The session begins at 10 Eastern time this morning at 419 Dirksen Senate Office Building in Washington, and should also be available on webcast and C-SPAN.
Scheduled witnesses include Dr. Mohammed Ahmed (left), a Darfuri physician and peacemaker who's been honored as a Human Rights Laureate by the Robert F. Kennedy Center for Justice & Human Rights. Earlier this year Dr. Mohammed visited the California International Law Center at King Hall, of which yours truly is director, to meet with students working on our ongoing joint RFK-CILC Darfur Project on transitional justice.
Also set to testify before the Foreign Relations Committee are: retired Air Force Major General Scott Gration, the President's Special Envoy to Sudan; Earl Gast, Acting Assistant Administrator for Africa at the U.S. Agency for International Development; Dr. David Shinn, former Ambassador to Burkina Faso and to Ethiopia, and now an Adjunct Professor in international affairs at George Washington University; and Susan Page (right), formerly head of the Rule of Law program for the U.N. Mission in Sudan and now Regional Director for Southern and East Africa Programs for the National Democratic Institute.
The hearing provides an occasion for review of recent developments respecting Sudan (prior IntLawGrrls posts). For example:
► Earlier this month, a 5-member arbitration tribunal issued its resolution of a boundary dispute between the Government of Sudan and the Sudan People’s Liberation Movement/Army, respecting the Abyei Area in South Sudan. Some in the south are said to have warned they may appeal the decision, which drew a line through the oil-rich region.

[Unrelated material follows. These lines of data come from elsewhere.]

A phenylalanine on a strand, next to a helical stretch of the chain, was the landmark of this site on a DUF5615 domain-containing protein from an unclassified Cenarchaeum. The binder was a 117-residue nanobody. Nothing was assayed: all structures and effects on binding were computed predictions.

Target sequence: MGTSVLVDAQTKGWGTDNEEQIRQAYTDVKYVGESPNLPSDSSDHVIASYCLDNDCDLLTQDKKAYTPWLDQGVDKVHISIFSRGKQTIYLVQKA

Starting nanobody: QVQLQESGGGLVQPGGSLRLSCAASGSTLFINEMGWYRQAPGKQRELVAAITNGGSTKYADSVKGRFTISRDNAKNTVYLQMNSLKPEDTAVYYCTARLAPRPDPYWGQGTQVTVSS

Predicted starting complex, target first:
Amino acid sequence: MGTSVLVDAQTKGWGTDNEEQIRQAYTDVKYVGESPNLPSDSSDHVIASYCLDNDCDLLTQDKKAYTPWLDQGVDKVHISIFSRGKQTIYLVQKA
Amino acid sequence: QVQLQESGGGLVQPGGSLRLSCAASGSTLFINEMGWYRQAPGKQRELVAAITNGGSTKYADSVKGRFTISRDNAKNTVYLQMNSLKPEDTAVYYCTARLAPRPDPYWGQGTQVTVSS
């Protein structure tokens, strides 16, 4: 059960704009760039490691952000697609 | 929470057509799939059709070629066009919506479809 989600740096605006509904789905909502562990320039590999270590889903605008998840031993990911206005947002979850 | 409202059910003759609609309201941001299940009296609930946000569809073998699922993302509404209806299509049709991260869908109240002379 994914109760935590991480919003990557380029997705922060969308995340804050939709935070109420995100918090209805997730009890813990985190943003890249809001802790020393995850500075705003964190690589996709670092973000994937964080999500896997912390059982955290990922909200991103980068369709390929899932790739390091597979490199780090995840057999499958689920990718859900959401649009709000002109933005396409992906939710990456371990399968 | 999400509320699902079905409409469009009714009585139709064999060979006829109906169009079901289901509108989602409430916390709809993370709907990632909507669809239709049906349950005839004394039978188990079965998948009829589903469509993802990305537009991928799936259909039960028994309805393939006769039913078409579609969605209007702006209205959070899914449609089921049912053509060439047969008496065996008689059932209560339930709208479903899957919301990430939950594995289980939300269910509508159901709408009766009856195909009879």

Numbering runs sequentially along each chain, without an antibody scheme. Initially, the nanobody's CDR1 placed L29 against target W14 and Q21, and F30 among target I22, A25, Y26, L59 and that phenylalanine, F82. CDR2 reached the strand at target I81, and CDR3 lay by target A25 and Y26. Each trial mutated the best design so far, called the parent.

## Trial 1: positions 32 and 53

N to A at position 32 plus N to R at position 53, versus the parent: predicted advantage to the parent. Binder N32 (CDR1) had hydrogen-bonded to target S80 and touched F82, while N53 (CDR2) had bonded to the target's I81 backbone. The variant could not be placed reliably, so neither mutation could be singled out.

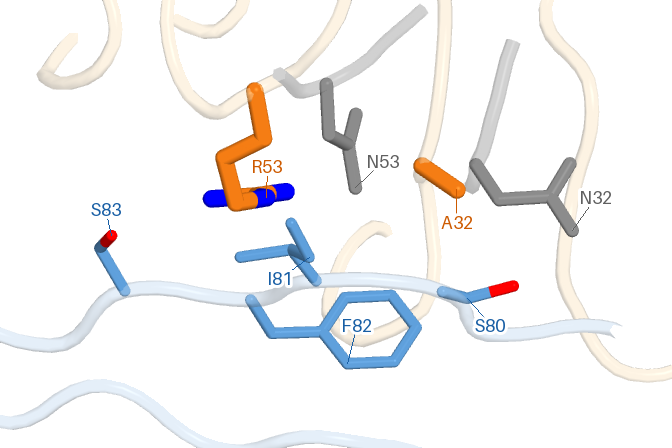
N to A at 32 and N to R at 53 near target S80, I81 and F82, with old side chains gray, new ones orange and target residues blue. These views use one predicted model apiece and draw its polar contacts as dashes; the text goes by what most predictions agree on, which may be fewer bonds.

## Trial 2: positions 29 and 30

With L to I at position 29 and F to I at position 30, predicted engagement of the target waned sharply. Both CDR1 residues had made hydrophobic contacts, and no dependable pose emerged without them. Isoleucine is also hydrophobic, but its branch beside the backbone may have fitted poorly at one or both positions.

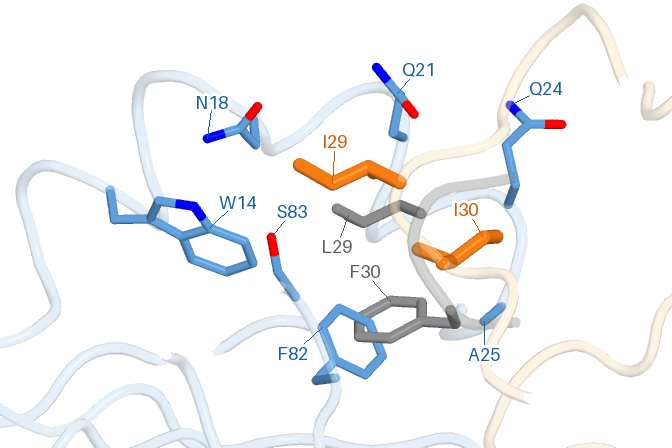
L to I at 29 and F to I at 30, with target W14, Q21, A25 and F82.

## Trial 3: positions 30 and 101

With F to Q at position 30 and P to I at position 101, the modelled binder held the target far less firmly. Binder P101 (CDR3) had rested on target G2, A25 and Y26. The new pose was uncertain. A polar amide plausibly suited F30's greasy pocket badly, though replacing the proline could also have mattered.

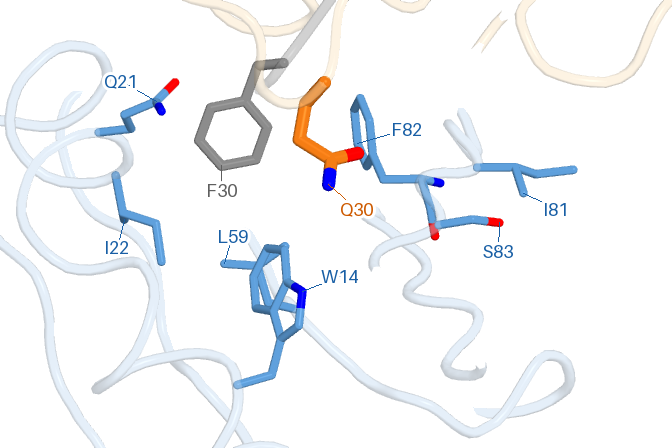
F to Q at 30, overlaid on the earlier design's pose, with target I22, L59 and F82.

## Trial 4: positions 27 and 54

► Respecting the western region of Darfur, the indictment by the International Criminal Court of Sudanese President Omar al-Bashir continues to stir controversy. Via a resolution at the African Union summit earlier this month, many leaders rallied on Bashir's behalf and railed against the ICC and its Prosecutor, Luis Moreno-Ocampo. But just this week, Bashir was a no-show at an African summit in Uganda. Reports are that Bashir's scheduled visit was "blocked" by President Yoweri Museveni of Uganda, an ICC member state. The move follows the apparent notice to Bashir that he might face arrest if he attended the inauguration of South African President Jacob Zuma of South Africa, also an ICC member state. Yet the policy of Zuma's government remains unclear. And as our Opinio Juris colleague Kevin Jon Heller's noted, Botswana's said it would adhere to its ICC obligations if the indictee entered its jurisdiction.

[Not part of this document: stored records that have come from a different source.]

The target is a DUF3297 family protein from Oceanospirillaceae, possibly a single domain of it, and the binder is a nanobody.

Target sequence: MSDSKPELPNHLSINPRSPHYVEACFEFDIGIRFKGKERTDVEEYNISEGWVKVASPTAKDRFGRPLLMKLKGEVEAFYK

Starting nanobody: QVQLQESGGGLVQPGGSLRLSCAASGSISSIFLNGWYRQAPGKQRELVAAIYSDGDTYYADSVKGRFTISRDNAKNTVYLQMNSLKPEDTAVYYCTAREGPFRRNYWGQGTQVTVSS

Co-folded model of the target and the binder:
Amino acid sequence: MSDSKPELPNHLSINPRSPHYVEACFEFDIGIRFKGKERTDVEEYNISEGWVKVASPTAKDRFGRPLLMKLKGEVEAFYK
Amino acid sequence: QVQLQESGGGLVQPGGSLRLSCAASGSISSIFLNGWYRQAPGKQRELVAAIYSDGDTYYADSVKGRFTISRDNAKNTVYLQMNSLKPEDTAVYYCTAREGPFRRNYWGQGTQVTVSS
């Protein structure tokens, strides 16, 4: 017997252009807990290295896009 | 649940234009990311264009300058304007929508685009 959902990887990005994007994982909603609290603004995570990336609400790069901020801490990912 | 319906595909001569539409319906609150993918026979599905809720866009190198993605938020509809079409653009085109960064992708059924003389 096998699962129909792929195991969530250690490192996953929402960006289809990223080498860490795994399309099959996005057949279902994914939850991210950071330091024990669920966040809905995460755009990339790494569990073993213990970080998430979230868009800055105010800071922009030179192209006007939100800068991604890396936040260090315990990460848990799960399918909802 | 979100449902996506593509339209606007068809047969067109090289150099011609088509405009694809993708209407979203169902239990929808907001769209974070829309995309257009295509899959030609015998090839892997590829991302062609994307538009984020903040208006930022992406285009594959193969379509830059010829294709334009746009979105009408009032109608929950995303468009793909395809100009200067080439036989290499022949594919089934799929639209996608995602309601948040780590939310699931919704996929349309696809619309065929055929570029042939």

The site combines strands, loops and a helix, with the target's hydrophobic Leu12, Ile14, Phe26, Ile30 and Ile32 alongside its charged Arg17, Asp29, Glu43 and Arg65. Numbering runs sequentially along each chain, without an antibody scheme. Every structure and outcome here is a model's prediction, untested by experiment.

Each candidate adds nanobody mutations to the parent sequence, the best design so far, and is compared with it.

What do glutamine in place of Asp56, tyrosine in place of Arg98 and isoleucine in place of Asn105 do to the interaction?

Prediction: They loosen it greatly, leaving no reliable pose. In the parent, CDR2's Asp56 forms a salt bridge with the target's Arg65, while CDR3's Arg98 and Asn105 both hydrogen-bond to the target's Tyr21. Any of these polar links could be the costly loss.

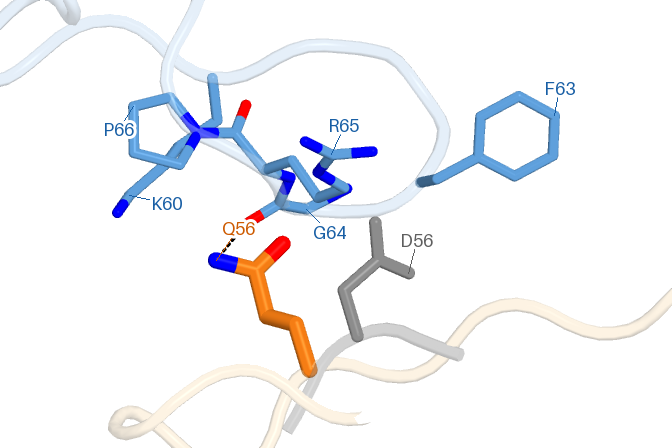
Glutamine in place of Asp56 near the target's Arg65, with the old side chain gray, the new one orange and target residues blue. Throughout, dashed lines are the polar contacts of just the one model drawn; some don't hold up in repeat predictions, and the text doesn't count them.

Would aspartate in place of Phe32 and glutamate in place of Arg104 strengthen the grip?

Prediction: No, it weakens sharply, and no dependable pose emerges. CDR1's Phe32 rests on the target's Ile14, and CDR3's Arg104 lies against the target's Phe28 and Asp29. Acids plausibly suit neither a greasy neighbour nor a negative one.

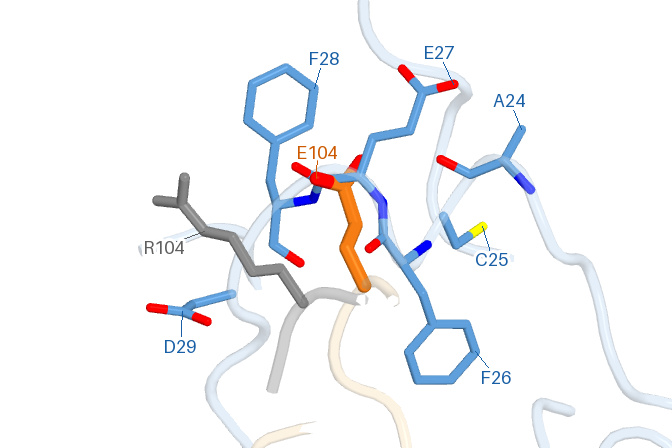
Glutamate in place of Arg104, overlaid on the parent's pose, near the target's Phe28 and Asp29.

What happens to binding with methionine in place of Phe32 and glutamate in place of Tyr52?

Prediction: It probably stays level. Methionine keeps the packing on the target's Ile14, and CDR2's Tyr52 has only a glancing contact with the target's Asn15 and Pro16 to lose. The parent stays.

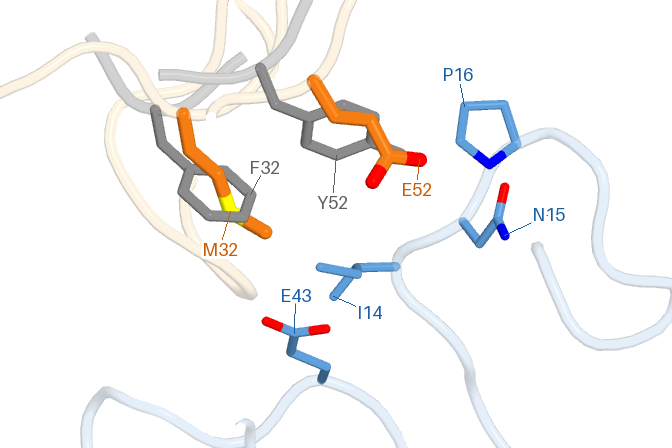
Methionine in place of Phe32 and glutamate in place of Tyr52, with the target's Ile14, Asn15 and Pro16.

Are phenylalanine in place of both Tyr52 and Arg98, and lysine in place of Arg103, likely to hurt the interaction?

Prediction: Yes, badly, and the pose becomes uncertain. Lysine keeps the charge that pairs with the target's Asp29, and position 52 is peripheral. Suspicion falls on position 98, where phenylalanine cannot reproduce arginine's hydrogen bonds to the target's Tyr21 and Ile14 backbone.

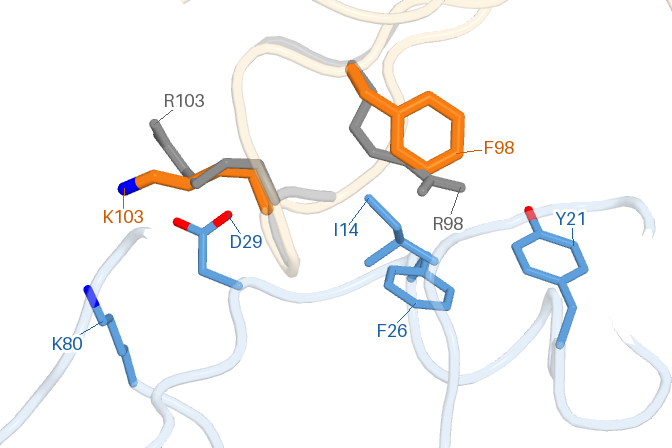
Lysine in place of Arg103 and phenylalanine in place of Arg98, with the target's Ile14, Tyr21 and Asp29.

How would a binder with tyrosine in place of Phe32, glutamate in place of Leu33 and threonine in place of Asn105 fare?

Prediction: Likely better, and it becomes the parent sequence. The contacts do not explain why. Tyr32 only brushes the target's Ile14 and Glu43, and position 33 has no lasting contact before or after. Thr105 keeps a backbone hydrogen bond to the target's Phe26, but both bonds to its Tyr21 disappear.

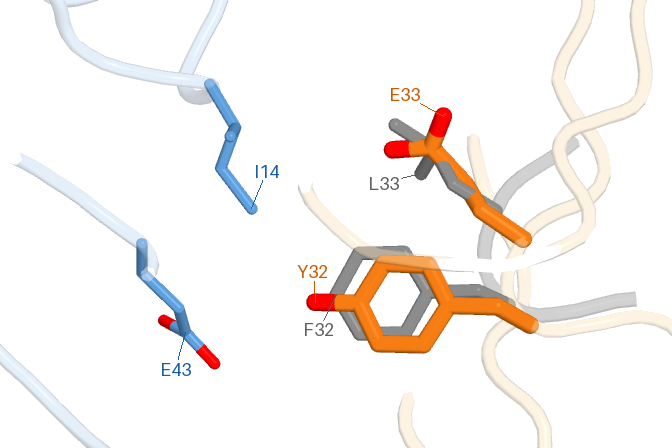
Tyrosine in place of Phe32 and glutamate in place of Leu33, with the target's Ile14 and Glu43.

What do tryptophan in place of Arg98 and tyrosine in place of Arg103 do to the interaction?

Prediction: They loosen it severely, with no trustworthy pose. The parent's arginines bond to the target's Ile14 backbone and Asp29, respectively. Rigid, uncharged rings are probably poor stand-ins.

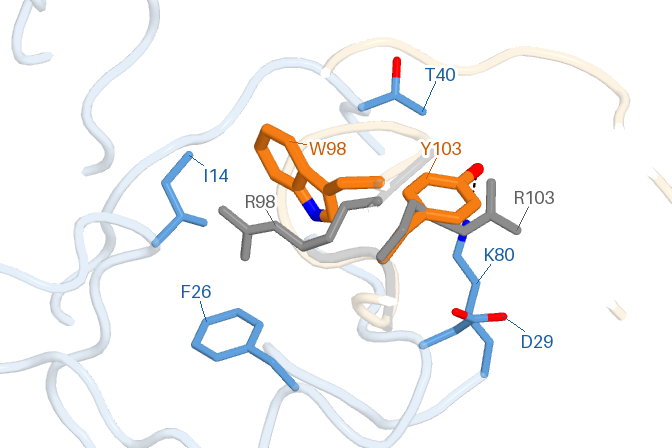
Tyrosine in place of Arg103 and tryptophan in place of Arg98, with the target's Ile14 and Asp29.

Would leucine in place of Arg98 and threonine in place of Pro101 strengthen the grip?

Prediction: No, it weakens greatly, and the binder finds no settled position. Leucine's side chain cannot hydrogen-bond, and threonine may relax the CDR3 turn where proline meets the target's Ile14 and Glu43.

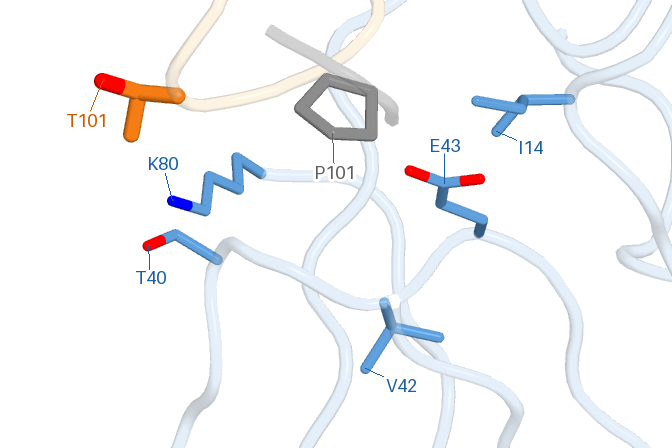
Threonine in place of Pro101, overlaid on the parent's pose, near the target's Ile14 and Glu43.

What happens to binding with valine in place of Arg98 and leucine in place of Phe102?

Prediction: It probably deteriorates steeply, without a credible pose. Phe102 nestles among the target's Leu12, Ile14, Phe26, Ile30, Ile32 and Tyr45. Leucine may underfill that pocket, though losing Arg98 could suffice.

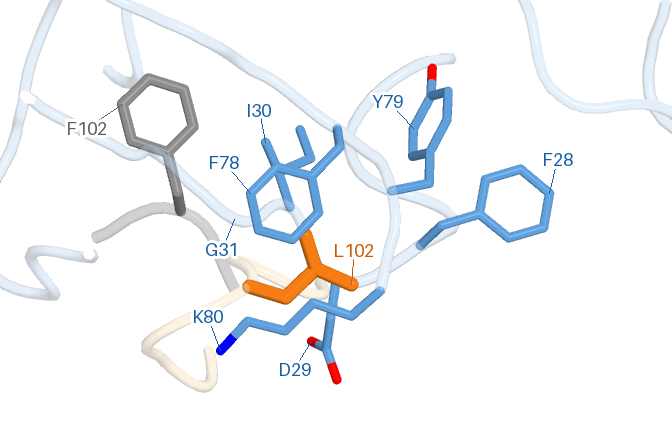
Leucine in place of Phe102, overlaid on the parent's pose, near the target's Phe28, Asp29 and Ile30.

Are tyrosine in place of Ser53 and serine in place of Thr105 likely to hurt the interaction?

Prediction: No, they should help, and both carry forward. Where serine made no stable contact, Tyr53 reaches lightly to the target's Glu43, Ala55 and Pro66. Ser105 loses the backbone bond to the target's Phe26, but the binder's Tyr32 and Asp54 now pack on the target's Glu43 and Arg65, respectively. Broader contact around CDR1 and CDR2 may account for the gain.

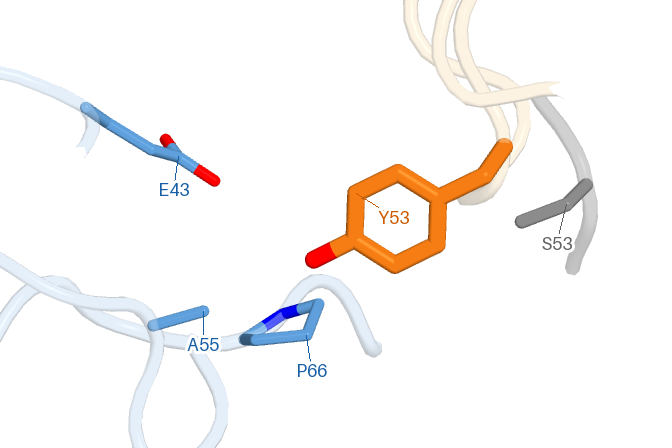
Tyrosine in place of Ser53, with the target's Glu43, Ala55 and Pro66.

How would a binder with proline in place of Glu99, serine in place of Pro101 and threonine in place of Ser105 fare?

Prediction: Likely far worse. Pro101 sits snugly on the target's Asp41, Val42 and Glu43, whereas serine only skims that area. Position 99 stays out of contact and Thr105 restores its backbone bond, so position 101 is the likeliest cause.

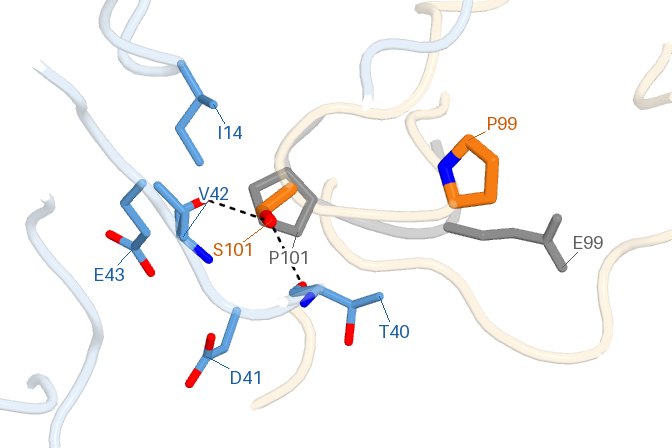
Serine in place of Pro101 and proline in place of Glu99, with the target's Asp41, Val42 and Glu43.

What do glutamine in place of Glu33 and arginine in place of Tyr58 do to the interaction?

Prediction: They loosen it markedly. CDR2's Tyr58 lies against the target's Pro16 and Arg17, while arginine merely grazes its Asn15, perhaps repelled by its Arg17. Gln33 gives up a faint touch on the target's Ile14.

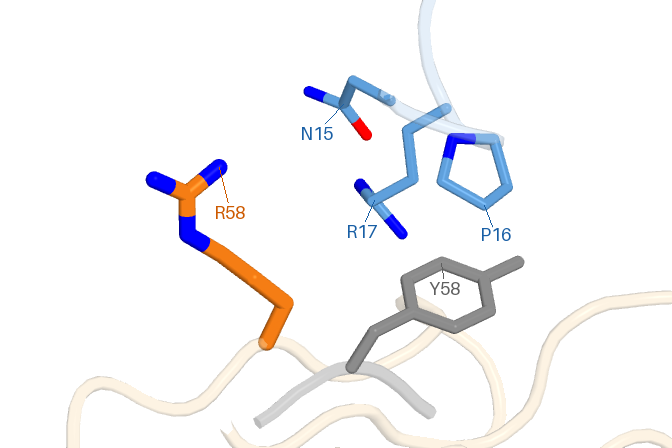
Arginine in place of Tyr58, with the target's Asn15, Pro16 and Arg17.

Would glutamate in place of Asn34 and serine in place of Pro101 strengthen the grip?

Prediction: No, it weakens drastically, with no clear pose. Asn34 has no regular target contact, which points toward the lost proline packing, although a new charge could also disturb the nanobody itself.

► Some maintain that it's not only Africa that's in disarray, but that the same could be said of Sudan policy in the United States. Last month Gration said "that the Sudanese government is no longer engaging in a 'coordinated' campaign of mass murder in Darfur," but rather what's occurring now is "' the remnants of genocide.'" The Washington Post's Colum Lynch saw in the remarks evidence of "an emerging rift between Gration and Susan E. Rice [below right], the U.S. ambassador to the United Nations, who accused the Sudanese leadership of genocide as recently as two days ago." An op-ed writer agreed. In testimony yesterday at a House Foreign Affairs Committee hearing on peacekeeping, however, Rice spoke favorably of Gration's mission; her focus was pressing Sudan to allow more aid workers into Darfur. Her prepared statement included these words:

Darfur is about the size of California, with a pre-war population of 6.5 million. Only twenty thousand peacekeepers are inherently limited in their ability to patrol territory so vast, and to protect so many civilians. Imagine how much more difficult their task becomes when the host government actively hinders their efforts, the parties balk at cease-fire talks, and the peacekeepers are deployed below their full operating capacity.

Bottom line:The Committee's Senators will have much to talk about today.